++++ Material provided
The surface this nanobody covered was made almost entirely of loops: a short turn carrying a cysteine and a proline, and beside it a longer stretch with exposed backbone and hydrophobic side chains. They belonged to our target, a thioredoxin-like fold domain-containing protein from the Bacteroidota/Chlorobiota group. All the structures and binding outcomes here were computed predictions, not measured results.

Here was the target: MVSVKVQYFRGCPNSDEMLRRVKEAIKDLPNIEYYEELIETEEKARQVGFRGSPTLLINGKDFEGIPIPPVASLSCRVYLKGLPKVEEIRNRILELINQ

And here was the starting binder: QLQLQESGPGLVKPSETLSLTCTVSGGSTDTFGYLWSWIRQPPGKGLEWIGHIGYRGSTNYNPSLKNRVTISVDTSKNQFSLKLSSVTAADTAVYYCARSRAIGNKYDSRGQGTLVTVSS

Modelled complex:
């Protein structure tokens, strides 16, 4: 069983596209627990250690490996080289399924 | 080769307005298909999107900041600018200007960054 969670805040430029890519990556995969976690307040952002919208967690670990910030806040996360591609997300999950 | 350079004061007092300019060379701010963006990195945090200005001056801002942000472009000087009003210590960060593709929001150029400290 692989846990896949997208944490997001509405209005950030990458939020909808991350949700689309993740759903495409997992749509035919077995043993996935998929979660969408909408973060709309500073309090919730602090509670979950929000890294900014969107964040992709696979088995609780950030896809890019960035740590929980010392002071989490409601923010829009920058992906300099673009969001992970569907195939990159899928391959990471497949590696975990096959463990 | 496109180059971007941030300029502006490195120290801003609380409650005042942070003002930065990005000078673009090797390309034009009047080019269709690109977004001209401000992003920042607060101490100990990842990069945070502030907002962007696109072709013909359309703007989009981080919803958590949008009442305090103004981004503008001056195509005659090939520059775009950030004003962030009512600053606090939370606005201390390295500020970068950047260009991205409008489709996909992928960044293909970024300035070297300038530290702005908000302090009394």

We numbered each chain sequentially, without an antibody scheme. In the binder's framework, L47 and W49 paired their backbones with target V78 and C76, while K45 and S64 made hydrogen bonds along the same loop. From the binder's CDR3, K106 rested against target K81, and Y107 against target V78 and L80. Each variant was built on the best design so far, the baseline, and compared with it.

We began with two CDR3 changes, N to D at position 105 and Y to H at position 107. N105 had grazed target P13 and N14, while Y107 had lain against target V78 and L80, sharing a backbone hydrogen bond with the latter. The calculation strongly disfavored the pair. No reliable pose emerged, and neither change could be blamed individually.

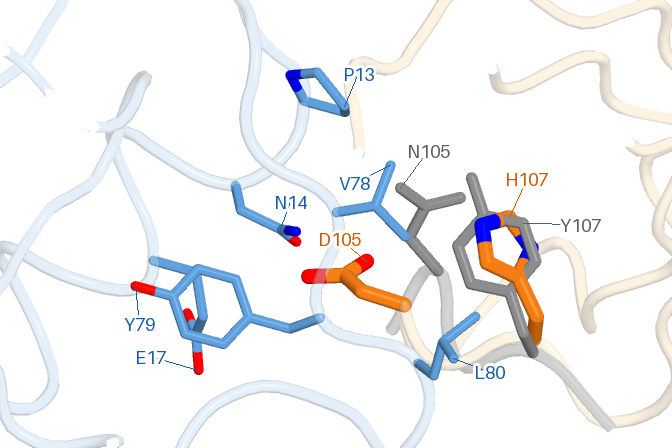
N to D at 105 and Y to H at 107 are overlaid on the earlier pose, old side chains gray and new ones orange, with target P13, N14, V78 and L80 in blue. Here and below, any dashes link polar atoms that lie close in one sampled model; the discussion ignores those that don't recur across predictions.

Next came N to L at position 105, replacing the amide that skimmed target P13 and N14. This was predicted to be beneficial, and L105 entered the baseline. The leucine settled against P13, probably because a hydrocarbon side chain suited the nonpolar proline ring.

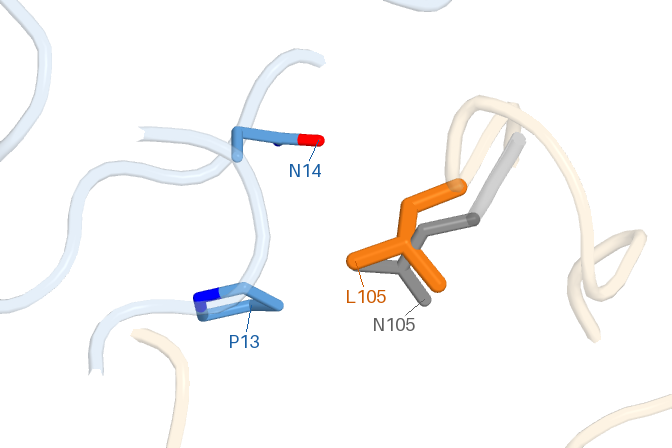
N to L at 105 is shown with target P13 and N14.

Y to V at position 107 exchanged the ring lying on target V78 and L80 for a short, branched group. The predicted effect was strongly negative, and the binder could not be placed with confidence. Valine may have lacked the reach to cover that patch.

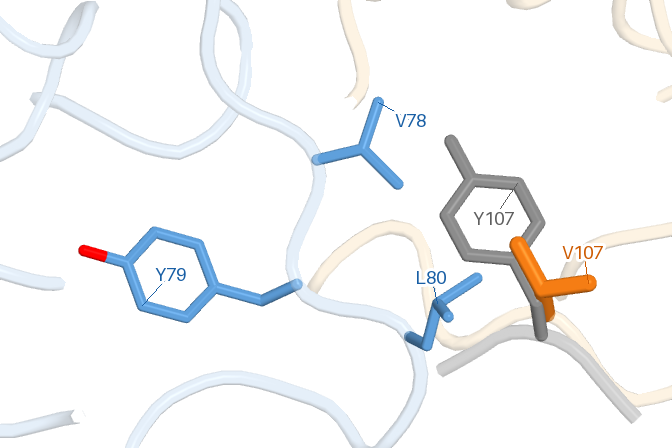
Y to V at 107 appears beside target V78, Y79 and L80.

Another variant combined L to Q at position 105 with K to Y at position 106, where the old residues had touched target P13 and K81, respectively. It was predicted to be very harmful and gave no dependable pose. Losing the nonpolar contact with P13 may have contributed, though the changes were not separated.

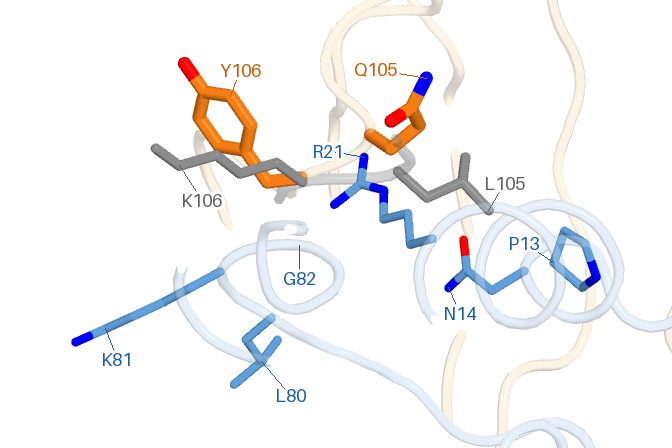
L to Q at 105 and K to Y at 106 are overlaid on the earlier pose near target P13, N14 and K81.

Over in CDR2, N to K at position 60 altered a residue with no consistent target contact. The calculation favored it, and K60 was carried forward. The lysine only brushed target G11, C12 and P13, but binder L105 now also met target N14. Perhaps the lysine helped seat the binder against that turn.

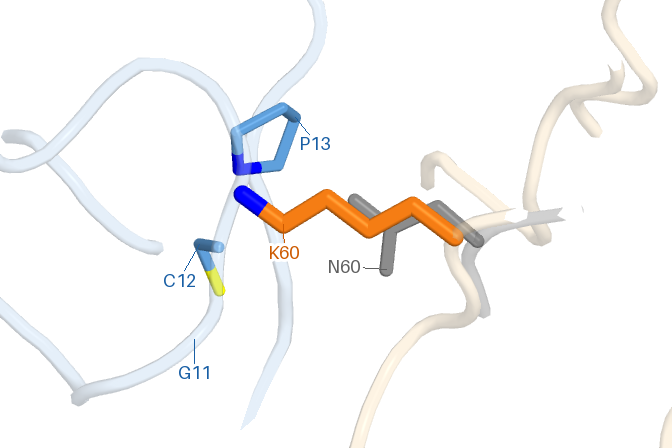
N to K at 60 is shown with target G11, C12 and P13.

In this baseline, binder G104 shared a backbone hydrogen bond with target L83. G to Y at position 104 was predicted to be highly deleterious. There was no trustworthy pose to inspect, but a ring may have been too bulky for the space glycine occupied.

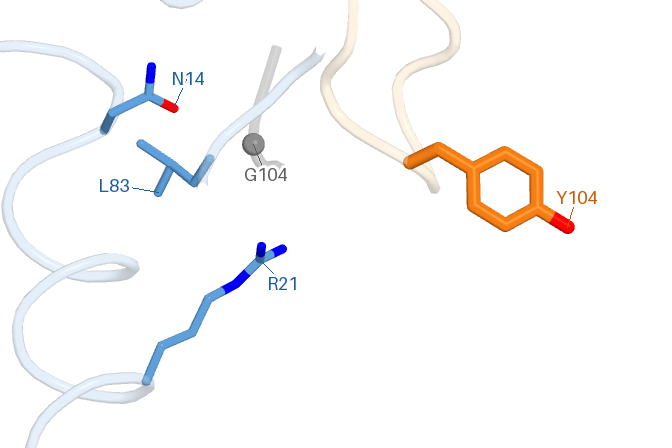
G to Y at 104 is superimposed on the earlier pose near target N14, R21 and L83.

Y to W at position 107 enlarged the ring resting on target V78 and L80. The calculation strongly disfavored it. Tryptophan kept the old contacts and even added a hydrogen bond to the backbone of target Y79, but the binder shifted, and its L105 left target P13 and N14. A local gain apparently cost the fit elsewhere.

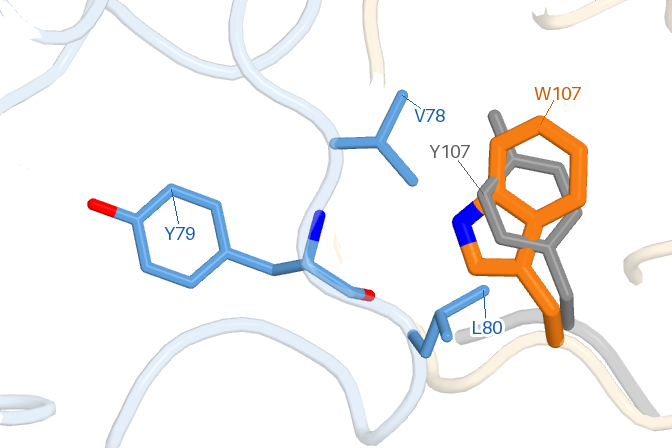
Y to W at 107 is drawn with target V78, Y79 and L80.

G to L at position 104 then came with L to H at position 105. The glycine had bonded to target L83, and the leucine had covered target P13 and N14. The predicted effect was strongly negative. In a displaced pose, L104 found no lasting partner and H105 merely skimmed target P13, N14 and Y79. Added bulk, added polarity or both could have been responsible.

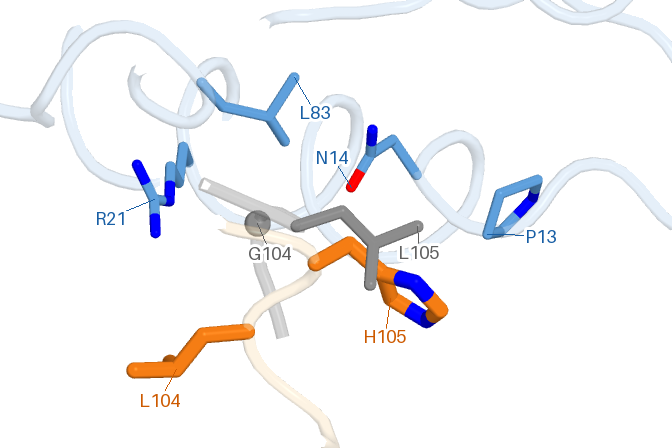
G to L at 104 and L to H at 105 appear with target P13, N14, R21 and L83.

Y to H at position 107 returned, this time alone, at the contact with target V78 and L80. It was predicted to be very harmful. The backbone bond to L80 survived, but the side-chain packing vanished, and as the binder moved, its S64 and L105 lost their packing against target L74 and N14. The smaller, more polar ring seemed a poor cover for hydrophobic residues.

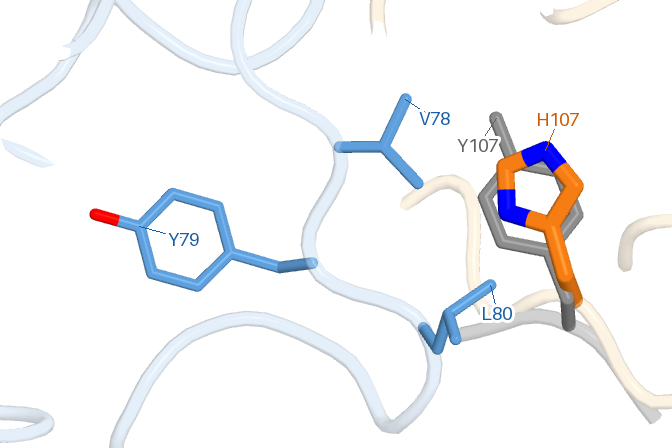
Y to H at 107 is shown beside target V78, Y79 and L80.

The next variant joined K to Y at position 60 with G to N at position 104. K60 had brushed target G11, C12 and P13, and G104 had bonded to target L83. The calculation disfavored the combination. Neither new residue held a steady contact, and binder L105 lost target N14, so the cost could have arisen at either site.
++++++++
Exercise instructions
Look back over the records above. Reproduce exactly everything from the line with "Another variant combined" down to the line with "G to Y at 104", inclusive, and leave the pictures out.

Exercise result
Another variant combined L to Q at position 105 with K to Y at position 106, where the old residues had touched target P13 and K81, respectively. It was predicted to be very harmful and gave no dependable pose. Losing the nonpolar contact with P13 may have contributed, though the changes were not separated.

L to Q at 105 and K to Y at 106 are overlaid on the earlier pose near target P13, N14 and K81.

Over in CDR2, N to K at position 60 altered a residue with no consistent target contact. The calculation favored it, and K60 was carried forward. The lysine only brushed target G11, C12 and P13, but binder L105 now also met target N14. Perhaps the lysine helped seat the binder against that turn.

N to K at 60 is shown with target G11, C12 and P13.

In this baseline, binder G104 shared a backbone hydrogen bond with target L83. G to Y at position 104 was predicted to be highly deleterious. There was no trustworthy pose to inspect, but a ring may have been too bulky for the space glycine occupied.

G to Y at 104 is superimposed on the earlier pose near target N14, R21 and L83.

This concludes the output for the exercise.